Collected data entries
━━━━
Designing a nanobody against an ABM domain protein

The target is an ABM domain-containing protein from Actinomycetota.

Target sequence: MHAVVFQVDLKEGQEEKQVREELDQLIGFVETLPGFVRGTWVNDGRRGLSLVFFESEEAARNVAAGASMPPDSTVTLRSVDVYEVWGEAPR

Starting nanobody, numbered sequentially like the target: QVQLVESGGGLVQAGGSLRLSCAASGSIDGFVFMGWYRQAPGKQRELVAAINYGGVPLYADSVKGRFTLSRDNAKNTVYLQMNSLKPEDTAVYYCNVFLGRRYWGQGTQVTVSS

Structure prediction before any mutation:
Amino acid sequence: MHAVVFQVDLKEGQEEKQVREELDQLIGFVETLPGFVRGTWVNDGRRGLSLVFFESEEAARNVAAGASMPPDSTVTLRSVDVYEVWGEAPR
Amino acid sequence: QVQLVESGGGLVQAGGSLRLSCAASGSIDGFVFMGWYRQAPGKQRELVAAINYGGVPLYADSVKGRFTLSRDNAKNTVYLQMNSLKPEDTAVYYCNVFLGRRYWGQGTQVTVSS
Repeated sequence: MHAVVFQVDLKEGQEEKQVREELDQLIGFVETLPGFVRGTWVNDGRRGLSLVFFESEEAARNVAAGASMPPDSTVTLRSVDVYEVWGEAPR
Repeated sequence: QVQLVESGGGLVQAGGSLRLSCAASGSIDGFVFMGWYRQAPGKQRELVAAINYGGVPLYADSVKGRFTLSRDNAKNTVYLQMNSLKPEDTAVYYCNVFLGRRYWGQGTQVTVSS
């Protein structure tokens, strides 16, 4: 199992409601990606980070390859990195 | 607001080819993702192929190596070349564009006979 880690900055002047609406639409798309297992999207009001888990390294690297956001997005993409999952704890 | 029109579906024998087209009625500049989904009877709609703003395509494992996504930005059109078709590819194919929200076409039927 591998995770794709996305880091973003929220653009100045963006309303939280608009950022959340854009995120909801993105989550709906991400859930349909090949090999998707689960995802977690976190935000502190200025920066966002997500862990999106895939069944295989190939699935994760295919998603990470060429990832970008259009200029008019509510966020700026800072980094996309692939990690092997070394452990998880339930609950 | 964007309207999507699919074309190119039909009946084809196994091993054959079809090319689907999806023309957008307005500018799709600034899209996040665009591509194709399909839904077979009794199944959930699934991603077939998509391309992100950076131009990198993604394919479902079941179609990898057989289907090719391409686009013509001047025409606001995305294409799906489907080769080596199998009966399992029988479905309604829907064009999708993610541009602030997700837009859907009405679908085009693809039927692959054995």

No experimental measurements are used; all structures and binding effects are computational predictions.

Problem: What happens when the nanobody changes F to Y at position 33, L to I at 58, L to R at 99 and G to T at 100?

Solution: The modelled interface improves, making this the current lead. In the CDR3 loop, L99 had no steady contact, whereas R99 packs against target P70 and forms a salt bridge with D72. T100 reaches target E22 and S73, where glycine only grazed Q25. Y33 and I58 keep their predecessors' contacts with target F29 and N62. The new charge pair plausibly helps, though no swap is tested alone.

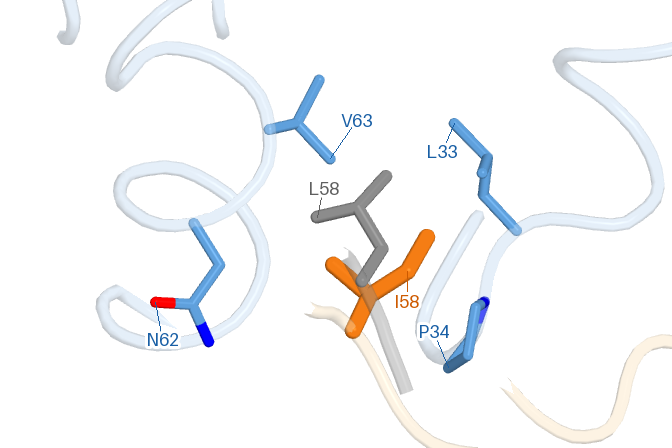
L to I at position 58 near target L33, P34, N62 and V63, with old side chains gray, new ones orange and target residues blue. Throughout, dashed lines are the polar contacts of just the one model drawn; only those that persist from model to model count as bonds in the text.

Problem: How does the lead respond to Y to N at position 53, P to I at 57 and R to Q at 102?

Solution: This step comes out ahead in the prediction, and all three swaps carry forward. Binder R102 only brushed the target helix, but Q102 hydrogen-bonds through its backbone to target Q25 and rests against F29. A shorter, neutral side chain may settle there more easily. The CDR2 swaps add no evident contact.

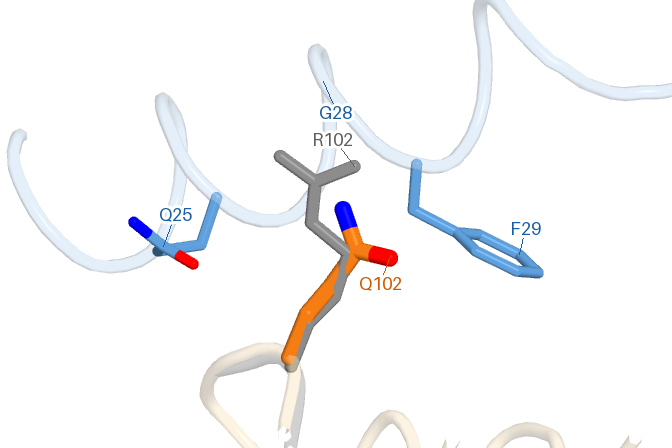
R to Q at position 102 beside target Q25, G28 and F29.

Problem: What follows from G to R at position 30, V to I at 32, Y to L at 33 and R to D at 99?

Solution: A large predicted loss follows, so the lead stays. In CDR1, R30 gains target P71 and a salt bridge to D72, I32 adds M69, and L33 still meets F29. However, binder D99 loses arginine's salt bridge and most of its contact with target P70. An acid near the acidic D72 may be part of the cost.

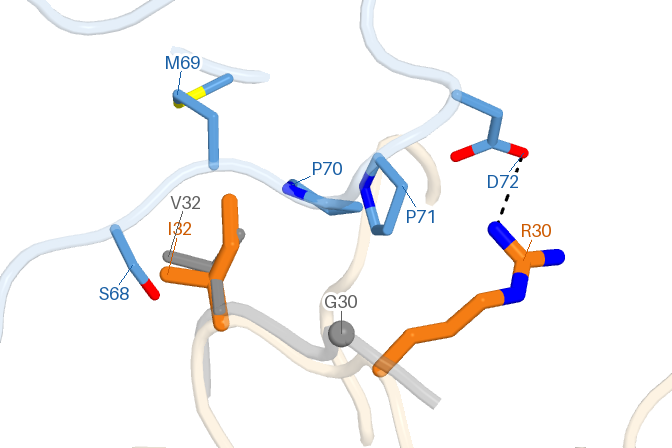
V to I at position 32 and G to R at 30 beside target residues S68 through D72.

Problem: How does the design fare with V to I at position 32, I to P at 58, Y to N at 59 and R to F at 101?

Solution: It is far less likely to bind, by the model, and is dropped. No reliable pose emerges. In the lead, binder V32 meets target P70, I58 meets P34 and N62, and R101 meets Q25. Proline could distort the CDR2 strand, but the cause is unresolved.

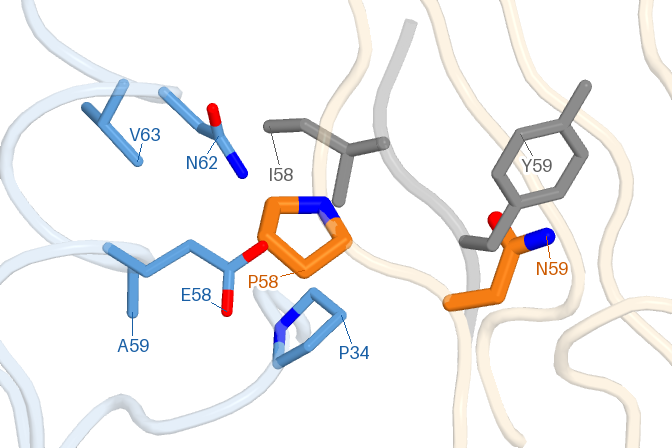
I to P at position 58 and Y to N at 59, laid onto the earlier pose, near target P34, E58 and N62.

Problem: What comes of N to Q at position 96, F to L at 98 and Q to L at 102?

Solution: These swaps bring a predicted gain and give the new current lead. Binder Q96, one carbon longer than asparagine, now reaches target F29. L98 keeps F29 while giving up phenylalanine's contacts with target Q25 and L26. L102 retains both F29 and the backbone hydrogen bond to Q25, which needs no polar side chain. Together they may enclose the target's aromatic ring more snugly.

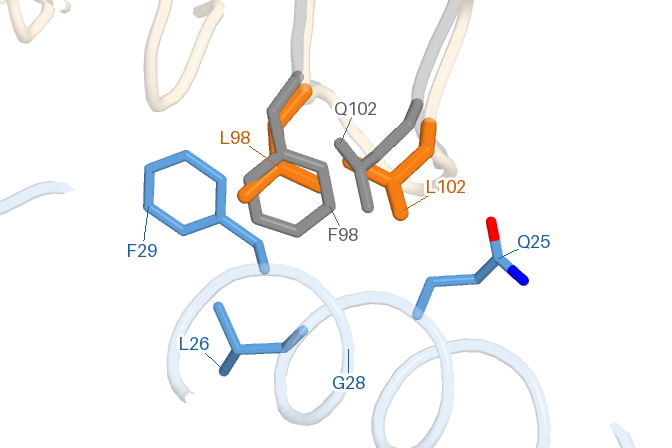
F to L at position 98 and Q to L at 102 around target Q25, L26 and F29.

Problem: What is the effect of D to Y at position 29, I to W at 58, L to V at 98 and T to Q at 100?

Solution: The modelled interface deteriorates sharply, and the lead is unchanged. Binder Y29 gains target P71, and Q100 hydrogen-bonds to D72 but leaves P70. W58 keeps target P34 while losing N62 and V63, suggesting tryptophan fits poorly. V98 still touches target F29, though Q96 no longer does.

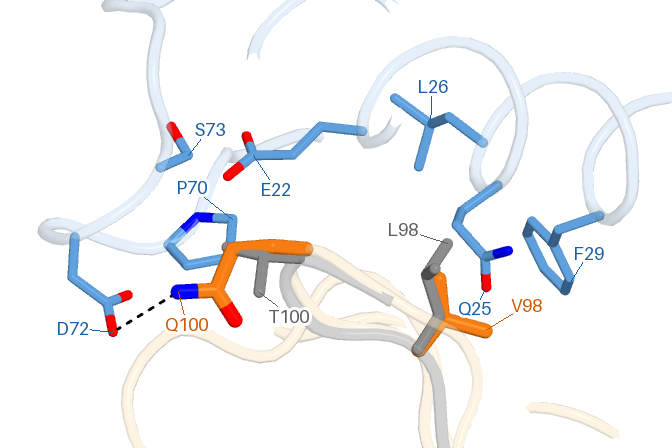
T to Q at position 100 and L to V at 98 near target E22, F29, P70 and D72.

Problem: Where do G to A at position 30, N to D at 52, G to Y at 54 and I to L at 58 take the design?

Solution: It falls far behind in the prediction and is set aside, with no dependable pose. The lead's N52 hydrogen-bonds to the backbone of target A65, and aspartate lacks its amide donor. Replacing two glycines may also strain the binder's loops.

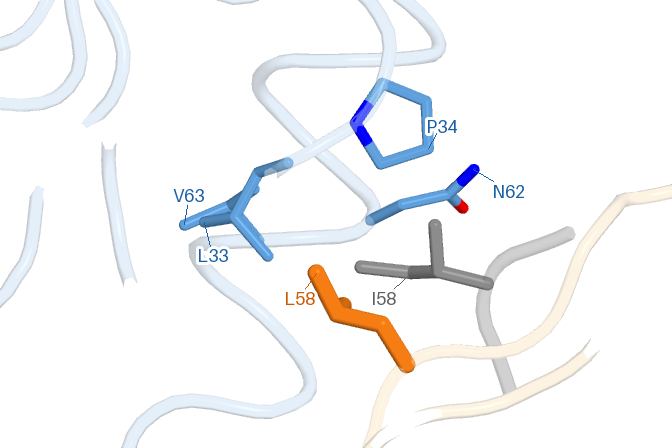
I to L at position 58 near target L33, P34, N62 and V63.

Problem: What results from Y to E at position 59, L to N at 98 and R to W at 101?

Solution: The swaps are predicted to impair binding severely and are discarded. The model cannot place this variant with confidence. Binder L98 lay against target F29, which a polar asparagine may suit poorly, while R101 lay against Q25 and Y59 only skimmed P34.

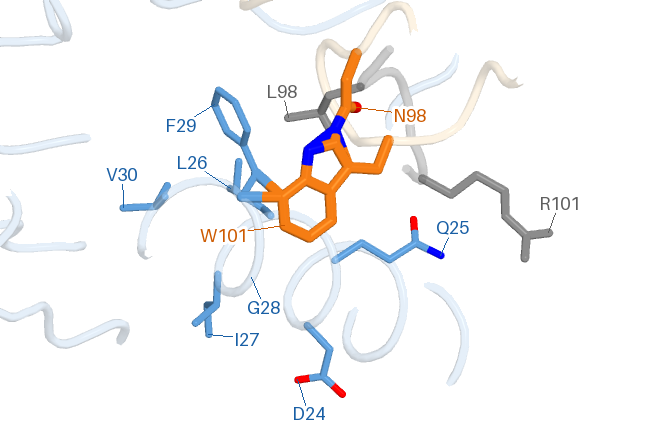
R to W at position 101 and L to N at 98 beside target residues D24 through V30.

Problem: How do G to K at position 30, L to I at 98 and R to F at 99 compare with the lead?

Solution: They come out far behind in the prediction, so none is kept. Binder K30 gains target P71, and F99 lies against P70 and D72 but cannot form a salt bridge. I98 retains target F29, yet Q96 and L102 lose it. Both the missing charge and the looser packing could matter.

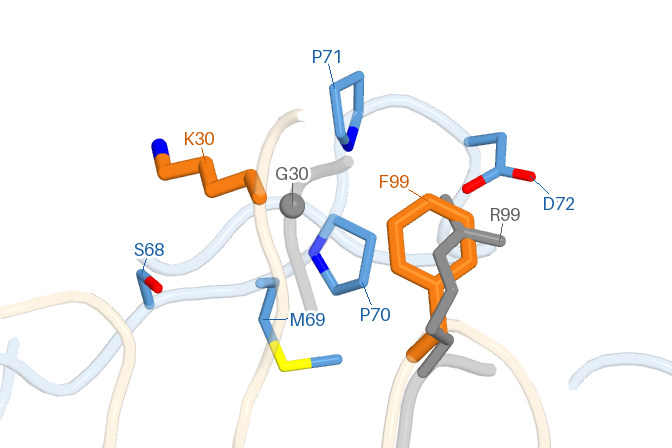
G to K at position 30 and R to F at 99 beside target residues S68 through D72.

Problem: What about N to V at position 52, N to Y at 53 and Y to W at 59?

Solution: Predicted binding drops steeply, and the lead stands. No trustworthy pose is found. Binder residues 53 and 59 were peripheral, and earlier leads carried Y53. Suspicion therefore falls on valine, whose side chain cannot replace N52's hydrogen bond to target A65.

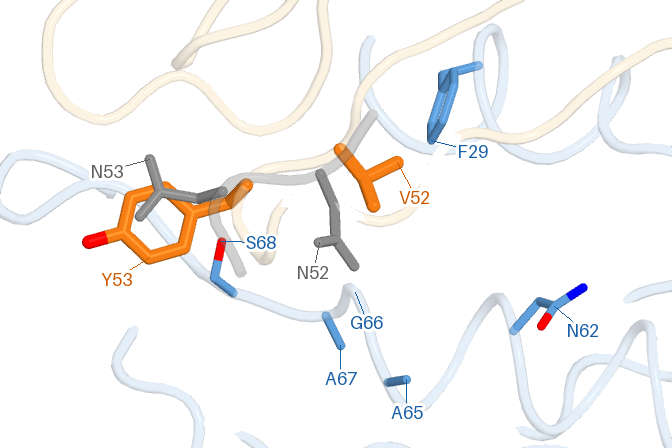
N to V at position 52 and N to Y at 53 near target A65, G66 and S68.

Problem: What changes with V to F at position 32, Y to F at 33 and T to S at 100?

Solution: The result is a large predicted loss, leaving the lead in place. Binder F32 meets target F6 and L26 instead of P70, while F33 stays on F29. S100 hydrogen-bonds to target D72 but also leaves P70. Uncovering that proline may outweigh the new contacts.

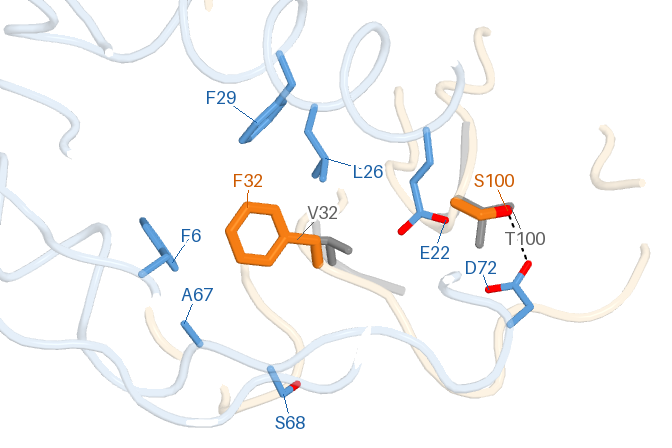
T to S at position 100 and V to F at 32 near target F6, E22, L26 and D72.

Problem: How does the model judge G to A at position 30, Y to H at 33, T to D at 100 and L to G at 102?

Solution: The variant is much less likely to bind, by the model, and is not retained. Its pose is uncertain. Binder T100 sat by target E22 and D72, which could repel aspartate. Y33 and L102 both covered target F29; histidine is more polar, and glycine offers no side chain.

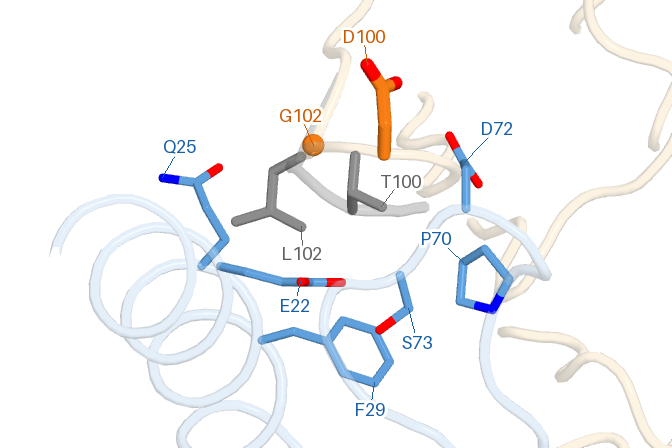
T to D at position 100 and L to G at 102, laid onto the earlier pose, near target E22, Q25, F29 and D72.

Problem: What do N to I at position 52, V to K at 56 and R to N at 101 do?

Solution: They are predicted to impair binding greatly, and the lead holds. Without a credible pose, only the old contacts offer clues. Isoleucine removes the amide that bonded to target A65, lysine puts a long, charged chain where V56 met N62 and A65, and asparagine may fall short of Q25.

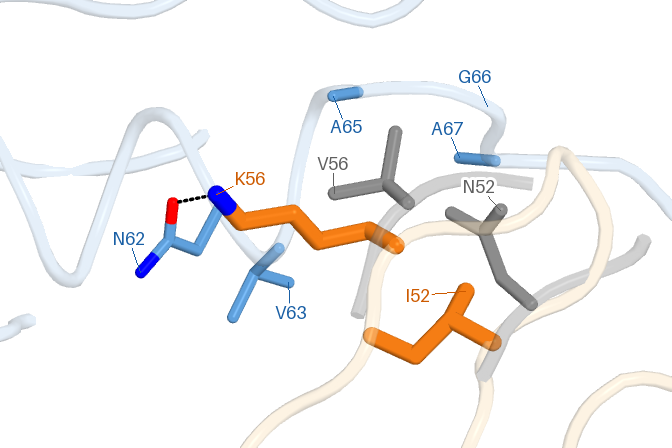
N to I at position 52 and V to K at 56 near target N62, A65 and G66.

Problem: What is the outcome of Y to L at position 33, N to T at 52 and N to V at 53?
━━━━
Task:
Transcribe only the lines above that start at the line containing "G to K at position 30 and" and end at the line containing "T to D at position". Omit pictures.

The completed task:
G to K at position 30 and R to F at 99 beside target residues S68 through D72.

Problem: What about N to V at position 52, N to Y at 53 and Y to W at 59?

Solution: Predicted binding drops steeply, and the lead stands. No trustworthy pose is found. Binder residues 53 and 59 were peripheral, and earlier leads carried Y53. Suspicion therefore falls on valine, whose side chain cannot replace N52's hydrogen bond to target A65.

N to V at position 52 and N to Y at 53 near target A65, G66 and S68.

Problem: What changes with V to F at position 32, Y to F at 33 and T to S at 100?

Solution: The result is a large predicted loss, leaving the lead in place. Binder F32 meets target F6 and L26 instead of P70, while F33 stays on F29. S100 hydrogen-bonds to target D72 but also leaves P70. Uncovering that proline may outweigh the new contacts.

T to S at position 100 and V to F at 32 near target F6, E22, L26 and D72.

Problem: How does the model judge G to A at position 30, Y to H at 33, T to D at 100 and L to G at 102?

Solution: The variant is much less likely to bind, by the model, and is not retained. Its pose is uncertain. Binder T100 sat by target E22 and D72, which could repel aspartate. Y33 and L102 both covered target F29; histidine is more polar, and glycine offers no side chain.

T to D at position 100 and L to G at 102, laid onto the earlier pose, near target E22, Q25, F29 and D72.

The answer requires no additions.